Startling as those prime ministerial statements may have been, I must confess I was totally taken aback by the recent reported comment from the THA Secretary for Tourism, Tashia Burris, that the public service itself should be abolished.

She was clear: “I’m not saying fire all the public servants…I am saying abolish…The Public Service was created way back when, when there was no technology around, and now what you’re trying to do is retrofit (it) to be responsive to the evolving needs of society and be responsive to the evolving situation when it comes to public administration…When you look at how the public service is, it is almost like an unreal animal, and we’re trying to cut it and contrive it to fit into new realities.”

And replace the abolished public service with what, if anything? She said: “The reality is, in the Tobago space maybe what we require is a service that is able to evolve (sic) the ever-changing needs of the administration.” So there would be a service after all? But what kind? One that is more technologically endowed? How to achieve that in the shortest time? And is technology all that counts?

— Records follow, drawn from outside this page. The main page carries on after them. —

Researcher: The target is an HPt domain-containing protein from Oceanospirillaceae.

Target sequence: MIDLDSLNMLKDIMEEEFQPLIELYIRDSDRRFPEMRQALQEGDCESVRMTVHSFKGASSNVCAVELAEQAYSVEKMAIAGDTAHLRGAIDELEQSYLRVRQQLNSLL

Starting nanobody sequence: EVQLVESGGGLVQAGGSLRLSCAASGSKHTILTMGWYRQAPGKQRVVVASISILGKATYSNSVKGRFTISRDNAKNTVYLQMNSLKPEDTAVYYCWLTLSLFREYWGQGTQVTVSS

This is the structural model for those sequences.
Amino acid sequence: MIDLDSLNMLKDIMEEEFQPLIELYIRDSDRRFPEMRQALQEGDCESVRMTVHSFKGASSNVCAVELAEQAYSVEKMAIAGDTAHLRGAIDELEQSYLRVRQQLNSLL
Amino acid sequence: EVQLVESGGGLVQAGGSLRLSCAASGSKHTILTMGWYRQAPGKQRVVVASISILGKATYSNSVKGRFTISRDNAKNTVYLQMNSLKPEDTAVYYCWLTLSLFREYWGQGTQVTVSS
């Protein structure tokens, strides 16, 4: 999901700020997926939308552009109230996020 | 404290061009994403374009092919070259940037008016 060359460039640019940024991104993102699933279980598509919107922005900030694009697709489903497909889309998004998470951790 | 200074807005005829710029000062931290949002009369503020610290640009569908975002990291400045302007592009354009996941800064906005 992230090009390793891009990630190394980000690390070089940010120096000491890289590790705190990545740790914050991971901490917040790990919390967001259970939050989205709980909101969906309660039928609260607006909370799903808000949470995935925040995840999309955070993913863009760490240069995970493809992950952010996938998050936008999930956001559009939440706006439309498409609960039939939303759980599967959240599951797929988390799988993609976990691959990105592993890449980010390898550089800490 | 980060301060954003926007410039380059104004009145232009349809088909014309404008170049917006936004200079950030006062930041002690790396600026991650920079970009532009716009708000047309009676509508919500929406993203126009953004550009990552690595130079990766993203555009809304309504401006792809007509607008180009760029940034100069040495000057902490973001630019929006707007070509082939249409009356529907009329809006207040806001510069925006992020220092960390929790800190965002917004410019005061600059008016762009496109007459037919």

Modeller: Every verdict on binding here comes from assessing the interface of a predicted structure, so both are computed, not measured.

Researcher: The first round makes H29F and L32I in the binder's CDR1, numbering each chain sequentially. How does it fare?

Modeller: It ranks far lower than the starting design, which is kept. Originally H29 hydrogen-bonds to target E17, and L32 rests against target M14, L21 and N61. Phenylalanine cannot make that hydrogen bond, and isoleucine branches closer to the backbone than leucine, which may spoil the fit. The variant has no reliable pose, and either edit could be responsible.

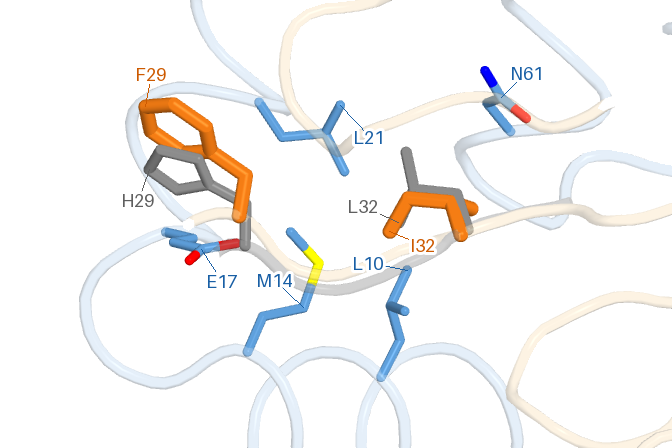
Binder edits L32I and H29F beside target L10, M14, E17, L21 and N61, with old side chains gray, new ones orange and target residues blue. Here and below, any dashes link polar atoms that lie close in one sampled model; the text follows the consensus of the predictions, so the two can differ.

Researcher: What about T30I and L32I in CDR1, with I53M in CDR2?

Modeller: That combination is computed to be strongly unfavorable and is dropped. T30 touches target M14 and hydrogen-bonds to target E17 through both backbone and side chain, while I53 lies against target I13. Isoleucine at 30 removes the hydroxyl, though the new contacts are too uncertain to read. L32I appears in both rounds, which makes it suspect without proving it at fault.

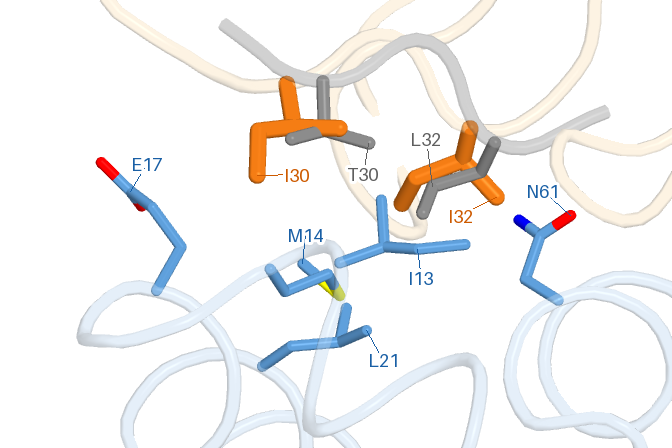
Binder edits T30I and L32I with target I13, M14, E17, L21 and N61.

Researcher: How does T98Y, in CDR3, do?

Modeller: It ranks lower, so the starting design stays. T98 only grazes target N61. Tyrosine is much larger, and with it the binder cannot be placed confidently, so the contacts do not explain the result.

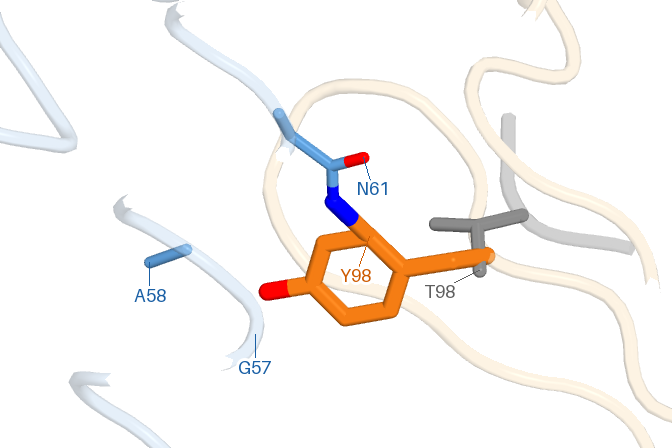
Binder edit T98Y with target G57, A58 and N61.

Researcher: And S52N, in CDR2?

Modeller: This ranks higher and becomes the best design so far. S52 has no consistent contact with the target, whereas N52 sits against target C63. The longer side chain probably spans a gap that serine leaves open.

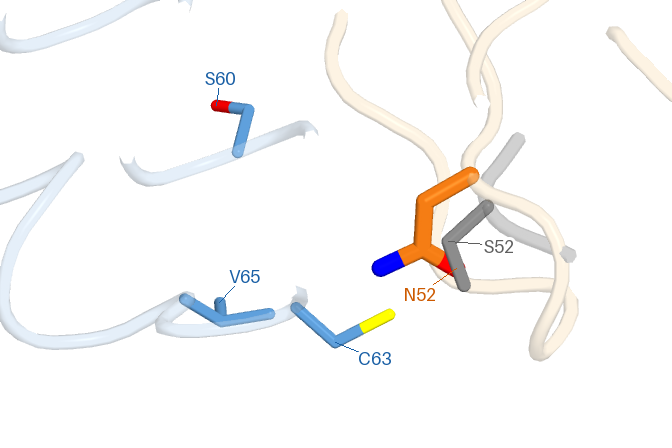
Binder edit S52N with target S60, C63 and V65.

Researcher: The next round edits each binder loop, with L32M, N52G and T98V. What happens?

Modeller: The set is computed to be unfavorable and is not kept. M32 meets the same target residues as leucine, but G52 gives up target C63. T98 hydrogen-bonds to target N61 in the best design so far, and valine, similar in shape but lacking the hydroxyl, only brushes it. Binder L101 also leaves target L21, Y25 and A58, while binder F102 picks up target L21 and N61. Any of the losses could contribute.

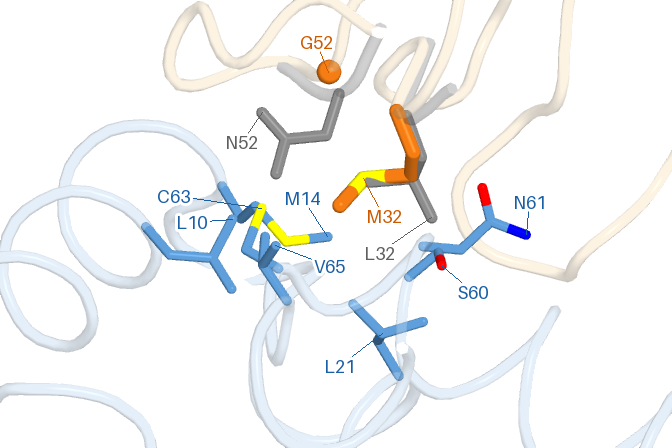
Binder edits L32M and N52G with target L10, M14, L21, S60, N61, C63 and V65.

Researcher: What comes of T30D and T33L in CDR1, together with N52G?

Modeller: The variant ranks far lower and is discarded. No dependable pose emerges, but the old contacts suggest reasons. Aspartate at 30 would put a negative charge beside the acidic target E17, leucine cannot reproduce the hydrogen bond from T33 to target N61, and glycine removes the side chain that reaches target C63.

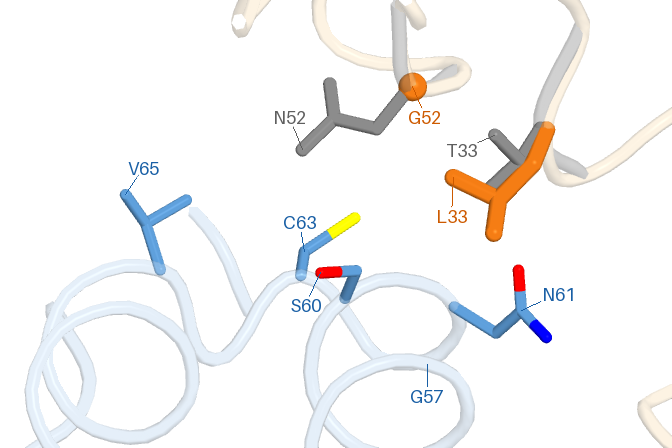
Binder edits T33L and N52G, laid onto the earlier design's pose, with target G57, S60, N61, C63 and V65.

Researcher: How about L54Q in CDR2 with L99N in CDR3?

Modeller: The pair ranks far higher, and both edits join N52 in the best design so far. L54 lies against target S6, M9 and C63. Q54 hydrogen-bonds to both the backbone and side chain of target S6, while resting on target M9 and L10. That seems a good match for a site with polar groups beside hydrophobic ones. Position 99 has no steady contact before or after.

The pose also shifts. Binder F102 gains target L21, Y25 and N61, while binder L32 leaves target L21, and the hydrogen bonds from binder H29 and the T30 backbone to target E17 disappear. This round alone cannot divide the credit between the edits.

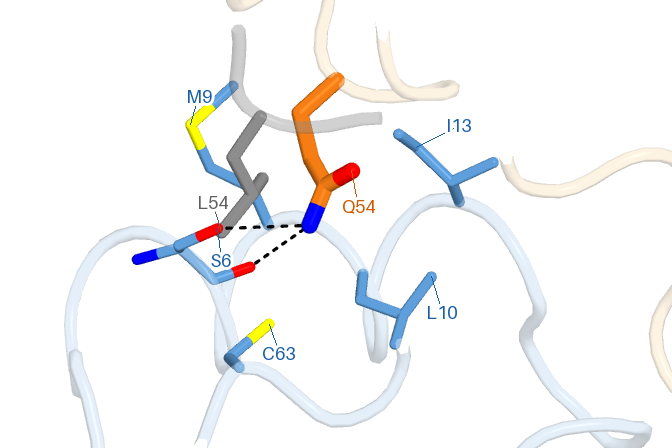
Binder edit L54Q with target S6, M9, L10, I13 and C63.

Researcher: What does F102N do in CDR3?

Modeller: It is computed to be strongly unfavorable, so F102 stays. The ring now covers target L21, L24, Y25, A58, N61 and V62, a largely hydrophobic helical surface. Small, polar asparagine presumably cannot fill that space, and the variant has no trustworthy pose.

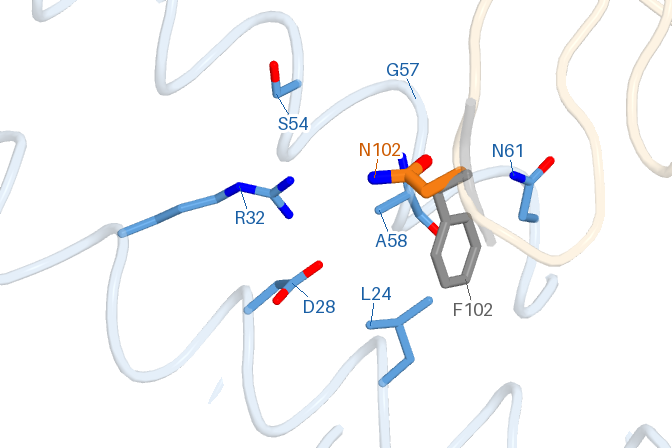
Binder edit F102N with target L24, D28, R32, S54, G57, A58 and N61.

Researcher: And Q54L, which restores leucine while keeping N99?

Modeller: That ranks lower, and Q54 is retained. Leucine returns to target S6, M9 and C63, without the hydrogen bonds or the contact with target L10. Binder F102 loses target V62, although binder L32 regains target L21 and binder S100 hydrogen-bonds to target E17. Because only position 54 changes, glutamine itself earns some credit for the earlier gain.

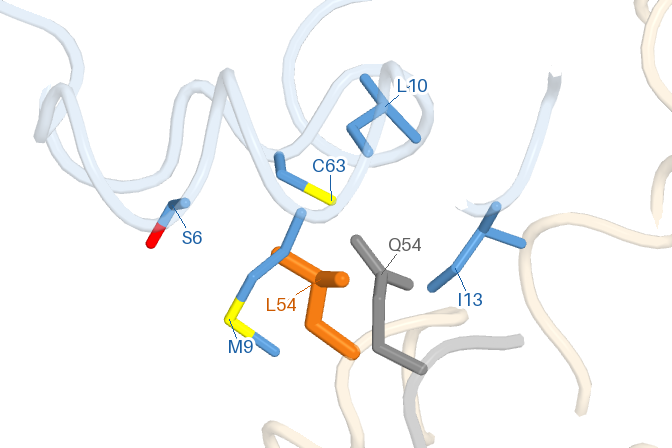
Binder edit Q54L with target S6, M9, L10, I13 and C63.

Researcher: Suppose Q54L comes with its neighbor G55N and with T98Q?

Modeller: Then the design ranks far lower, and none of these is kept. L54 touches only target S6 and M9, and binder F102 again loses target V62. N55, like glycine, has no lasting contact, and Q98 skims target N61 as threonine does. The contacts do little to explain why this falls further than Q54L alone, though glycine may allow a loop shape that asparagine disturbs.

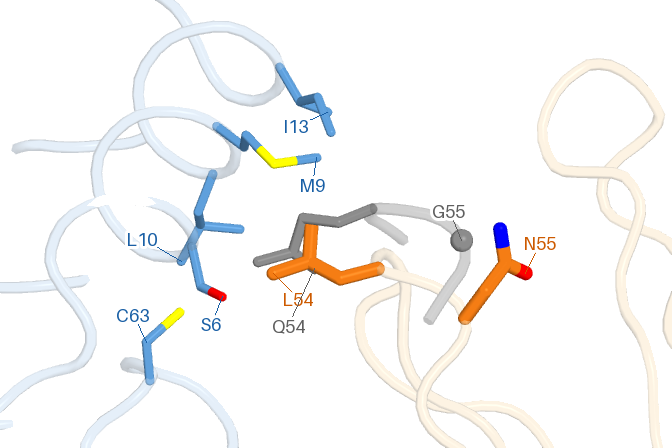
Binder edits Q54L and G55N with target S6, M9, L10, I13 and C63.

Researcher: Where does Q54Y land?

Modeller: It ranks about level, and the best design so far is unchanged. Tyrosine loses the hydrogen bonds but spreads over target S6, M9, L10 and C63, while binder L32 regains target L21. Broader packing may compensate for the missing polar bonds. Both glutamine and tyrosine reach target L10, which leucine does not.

To what administration was she referring when she spoke about the “needs of the administration” as apparently distinct from the “needs of (the Tobago) society?” Public administration? The THA political directorate? Whichever, does she consider those needs more, or less, important than those of the society as a whole, since they all, it seems, are either “evolving” or “ever-changing?”

I know of no country in the world without a public/civil service (I suppose someone will now say that Tobago isn’t a country). But I think it would be fair to Secretary Burris to wait until she develops her ideas and makes them public. Then there could be a serious open discussion.

I next read that the daughter of a THA secretary – I call no names – had been involved in school violence, an increasingly worrying phenomenon in TT. I read further that the secretary concerned rebuked a reporter who reached her on the matter: it was none of the reporter’s business, and that “the only thing the media should be speaking to me about is my public life and my political career and the work that I do as a public servant.” (Does this reference to “public servant” suggest another kind of public service? Should that, too, be abolished?)

I try to be polite, and I shall therefore confine myself to describing the secretary’s response as bewildering. Was a politician really instructing a reporter, in a society said to be democratic, on what questions she should or should not pose? And when have politicians, again in democratic societies, usually been able to draw a no-cross media line between their public and private lives? (As US president, Bill Clinton didn’t bear that constantly in mind.)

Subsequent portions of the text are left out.